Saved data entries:
<<<<
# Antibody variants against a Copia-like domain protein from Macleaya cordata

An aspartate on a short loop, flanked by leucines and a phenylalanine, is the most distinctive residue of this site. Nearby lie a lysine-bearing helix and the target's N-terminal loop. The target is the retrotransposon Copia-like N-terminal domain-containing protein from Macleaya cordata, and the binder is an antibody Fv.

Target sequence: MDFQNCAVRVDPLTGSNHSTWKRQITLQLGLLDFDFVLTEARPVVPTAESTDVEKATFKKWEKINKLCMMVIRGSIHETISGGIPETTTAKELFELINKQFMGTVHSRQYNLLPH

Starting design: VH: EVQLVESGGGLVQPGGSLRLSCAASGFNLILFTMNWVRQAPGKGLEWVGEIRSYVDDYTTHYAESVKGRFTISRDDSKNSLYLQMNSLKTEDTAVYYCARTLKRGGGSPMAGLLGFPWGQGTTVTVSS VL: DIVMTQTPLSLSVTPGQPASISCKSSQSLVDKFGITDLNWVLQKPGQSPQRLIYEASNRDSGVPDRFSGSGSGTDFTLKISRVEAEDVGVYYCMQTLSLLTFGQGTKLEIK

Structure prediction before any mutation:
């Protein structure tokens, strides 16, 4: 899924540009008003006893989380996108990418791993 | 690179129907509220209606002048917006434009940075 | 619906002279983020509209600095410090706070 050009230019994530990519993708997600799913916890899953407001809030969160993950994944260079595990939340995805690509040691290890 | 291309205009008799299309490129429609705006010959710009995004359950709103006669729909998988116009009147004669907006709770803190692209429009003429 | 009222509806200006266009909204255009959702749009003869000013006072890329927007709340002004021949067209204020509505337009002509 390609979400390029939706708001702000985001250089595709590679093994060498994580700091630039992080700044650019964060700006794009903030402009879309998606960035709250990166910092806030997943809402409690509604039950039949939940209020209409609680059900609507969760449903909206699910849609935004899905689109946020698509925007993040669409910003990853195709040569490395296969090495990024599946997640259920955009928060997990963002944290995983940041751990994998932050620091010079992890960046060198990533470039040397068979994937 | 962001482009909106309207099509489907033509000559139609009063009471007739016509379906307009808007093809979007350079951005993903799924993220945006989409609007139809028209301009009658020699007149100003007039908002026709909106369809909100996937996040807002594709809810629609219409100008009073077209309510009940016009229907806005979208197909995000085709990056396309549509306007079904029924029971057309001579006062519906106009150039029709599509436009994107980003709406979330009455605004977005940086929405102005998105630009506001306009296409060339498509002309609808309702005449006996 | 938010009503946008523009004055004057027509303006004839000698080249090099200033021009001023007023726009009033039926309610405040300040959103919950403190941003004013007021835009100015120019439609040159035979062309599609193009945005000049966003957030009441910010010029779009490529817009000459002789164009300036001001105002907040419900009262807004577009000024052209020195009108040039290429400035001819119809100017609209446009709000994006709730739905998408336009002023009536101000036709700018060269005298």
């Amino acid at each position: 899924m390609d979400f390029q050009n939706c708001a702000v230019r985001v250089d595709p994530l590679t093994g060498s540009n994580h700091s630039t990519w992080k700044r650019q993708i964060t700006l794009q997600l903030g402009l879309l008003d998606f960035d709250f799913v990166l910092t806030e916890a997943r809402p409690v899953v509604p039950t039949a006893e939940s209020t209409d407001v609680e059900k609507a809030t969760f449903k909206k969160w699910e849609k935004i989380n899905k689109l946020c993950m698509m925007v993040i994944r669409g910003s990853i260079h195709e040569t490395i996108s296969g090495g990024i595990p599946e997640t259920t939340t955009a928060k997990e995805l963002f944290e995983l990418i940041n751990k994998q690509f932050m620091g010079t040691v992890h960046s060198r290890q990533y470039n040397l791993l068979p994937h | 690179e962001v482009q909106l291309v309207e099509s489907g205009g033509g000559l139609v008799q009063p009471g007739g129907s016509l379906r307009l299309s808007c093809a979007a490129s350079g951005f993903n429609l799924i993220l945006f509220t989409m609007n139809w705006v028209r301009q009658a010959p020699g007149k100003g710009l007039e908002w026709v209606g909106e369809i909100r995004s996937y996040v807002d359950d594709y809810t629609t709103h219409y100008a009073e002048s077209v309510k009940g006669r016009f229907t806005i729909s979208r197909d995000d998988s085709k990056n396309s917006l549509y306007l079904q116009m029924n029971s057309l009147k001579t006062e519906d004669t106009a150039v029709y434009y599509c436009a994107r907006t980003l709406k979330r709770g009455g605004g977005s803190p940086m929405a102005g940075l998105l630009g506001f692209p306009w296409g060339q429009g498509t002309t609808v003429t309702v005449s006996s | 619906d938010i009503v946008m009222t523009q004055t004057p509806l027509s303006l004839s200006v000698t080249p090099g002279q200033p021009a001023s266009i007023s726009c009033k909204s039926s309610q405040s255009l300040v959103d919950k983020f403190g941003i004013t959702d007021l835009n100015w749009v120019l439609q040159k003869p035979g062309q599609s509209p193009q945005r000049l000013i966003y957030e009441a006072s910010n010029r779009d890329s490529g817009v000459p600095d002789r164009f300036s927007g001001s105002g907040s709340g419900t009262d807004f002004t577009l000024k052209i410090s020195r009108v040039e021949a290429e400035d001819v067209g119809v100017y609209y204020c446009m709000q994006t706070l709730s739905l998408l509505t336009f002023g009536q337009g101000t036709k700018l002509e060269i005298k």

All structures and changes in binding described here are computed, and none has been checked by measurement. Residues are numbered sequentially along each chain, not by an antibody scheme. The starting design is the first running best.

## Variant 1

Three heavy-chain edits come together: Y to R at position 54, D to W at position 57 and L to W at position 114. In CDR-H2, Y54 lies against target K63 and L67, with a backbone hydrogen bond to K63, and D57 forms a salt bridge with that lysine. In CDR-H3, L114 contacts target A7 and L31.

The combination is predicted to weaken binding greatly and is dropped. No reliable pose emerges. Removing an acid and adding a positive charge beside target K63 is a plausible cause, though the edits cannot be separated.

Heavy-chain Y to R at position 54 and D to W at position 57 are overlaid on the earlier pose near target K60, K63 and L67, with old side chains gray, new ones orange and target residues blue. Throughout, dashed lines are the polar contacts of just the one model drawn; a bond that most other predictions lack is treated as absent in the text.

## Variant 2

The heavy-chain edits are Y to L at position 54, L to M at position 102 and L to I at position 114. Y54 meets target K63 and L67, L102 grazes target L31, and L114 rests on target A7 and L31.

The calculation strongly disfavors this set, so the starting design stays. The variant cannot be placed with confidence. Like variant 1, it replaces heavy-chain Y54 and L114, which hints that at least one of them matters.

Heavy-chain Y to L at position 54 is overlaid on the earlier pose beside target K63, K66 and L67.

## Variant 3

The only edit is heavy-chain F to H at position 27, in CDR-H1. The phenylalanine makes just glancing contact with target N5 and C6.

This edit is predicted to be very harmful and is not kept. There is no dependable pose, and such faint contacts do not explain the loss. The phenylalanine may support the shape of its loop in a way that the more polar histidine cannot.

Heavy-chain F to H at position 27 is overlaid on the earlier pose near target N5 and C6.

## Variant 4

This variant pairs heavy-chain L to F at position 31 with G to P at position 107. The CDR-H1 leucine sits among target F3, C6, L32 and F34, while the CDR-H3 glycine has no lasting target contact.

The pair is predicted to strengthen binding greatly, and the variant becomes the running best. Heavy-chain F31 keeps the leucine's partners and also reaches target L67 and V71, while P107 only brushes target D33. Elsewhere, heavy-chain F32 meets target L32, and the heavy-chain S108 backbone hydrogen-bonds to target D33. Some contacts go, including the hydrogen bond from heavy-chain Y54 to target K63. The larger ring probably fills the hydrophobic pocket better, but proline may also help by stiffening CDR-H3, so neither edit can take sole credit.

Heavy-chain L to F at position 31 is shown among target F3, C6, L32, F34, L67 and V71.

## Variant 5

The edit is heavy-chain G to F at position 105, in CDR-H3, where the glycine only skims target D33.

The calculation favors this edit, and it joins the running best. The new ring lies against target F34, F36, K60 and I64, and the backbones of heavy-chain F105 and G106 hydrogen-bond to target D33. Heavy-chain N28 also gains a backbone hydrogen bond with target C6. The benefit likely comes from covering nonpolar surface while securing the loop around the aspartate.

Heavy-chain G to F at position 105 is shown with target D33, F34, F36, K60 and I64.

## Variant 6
>>>>
<<<<
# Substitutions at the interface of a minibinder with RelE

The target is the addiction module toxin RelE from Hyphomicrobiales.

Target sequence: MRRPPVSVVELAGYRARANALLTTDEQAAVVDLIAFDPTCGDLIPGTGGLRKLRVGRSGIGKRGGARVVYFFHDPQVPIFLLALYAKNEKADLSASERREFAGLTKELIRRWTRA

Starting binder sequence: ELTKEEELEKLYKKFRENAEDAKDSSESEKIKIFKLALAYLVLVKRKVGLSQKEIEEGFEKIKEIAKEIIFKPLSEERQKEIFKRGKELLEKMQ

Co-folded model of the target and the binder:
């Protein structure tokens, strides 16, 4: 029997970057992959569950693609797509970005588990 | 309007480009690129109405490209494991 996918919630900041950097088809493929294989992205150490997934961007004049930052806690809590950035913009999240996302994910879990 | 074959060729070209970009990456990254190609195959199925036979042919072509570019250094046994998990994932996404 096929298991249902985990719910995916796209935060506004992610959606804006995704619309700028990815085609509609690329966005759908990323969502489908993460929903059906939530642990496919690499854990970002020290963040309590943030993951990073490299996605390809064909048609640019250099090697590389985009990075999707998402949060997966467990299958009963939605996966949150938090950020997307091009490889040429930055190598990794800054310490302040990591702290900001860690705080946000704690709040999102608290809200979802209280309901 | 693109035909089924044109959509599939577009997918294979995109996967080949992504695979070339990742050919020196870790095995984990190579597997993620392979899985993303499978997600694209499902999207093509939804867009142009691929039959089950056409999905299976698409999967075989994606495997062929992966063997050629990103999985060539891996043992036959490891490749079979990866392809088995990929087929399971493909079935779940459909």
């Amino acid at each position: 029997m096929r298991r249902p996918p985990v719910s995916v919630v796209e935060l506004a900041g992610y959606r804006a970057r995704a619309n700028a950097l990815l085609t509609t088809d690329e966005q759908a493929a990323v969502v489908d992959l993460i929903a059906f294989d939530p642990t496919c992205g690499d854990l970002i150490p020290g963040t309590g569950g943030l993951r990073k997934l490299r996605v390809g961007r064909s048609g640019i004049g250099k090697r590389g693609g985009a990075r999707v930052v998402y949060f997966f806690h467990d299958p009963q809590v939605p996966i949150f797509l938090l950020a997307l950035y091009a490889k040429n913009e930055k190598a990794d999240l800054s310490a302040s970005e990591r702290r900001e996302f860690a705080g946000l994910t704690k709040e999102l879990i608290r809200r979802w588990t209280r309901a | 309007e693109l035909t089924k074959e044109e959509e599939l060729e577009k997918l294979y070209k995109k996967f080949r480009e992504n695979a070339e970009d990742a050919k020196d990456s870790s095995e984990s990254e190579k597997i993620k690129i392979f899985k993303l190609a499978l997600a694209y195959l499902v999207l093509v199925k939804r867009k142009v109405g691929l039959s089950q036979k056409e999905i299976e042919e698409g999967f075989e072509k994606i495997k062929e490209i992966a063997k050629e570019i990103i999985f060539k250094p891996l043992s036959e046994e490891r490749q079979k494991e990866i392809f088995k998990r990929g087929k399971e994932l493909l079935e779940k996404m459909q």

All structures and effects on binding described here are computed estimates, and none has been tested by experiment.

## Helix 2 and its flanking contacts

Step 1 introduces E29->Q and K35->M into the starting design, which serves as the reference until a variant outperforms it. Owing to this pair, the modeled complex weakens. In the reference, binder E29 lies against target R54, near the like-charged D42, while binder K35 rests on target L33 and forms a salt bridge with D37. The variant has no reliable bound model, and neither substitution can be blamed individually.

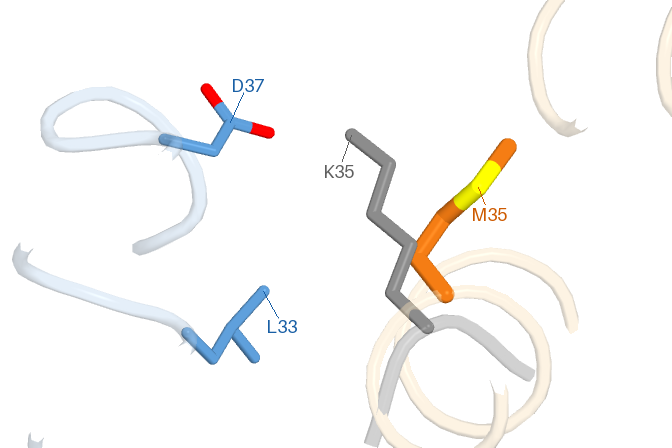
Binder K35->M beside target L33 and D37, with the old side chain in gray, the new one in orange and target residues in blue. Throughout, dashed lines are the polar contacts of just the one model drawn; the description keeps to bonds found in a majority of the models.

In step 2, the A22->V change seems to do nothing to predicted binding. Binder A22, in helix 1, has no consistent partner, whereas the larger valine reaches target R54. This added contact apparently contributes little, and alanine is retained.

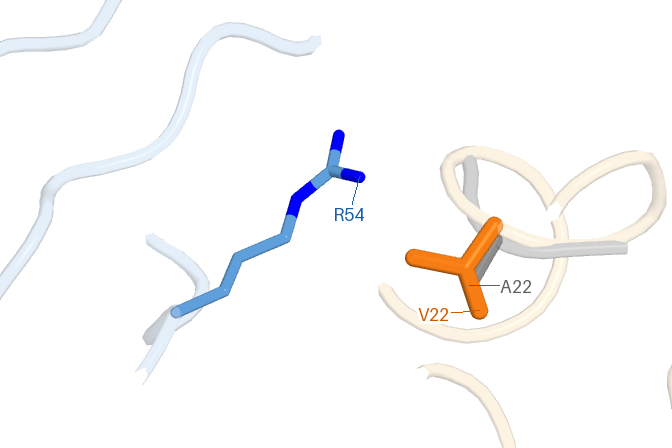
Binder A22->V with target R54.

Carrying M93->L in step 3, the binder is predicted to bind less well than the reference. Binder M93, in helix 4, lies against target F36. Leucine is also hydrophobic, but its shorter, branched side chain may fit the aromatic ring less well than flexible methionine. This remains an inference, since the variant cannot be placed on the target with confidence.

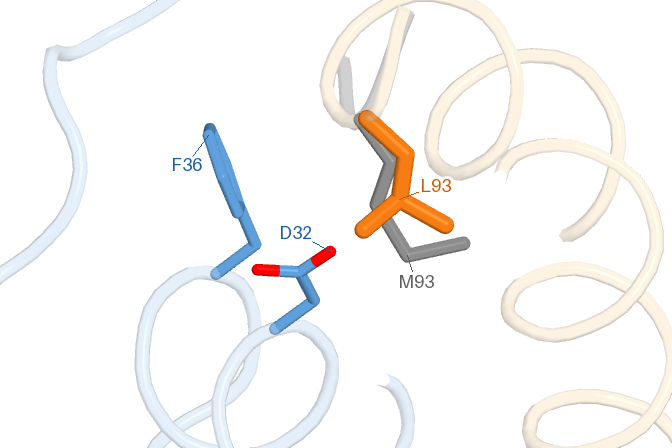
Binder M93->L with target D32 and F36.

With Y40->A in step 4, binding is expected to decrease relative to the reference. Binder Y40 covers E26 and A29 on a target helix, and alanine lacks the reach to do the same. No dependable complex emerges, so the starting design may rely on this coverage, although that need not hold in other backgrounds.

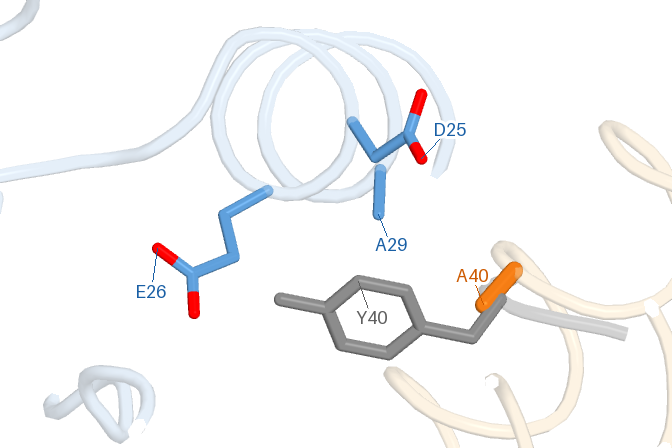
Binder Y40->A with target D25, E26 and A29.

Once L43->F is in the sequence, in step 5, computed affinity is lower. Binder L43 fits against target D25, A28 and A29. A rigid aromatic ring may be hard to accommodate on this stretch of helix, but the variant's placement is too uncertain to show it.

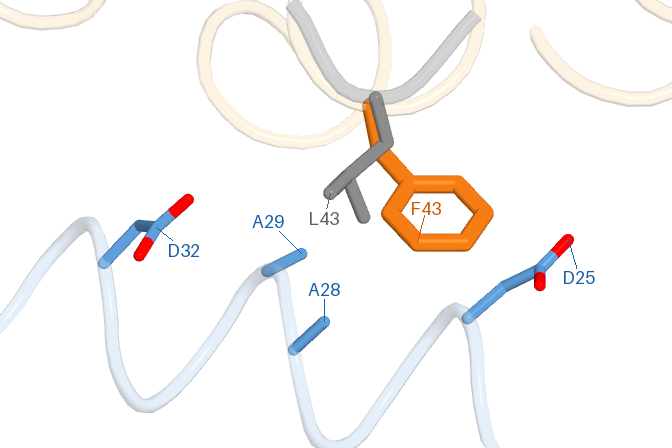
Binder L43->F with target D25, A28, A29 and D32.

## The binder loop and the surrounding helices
>>>>
PROBLEM STATEMENT:
Lines holding the string "hydrophobic" must be copied out of the entries above.

SOLUTION:
The pair is predicted to strengthen binding greatly, and the variant becomes the running best. Heavy-chain F31 keeps the leucine's partners and also reaches target L67 and V71, while P107 only brushes target D33. Elsewhere, heavy-chain F32 meets target L32, and the heavy-chain S108 backbone hydrogen-bonds to target D33. Some contacts go, including the hydrogen bond from heavy-chain Y54 to target K63. The larger ring probably fills the hydrophobic pocket better, but proline may also help by stiffening CDR-H3, so neither edit can take sole credit.
Carrying M93->L in step 3, the binder is predicted to bind less well than the reference. Binder M93, in helix 4, lies against target F36. Leucine is also hydrophobic, but its shorter, branched side chain may fit the aromatic ring less well than flexible methionine. This remains an inference, since the variant cannot be placed on the target with confidence.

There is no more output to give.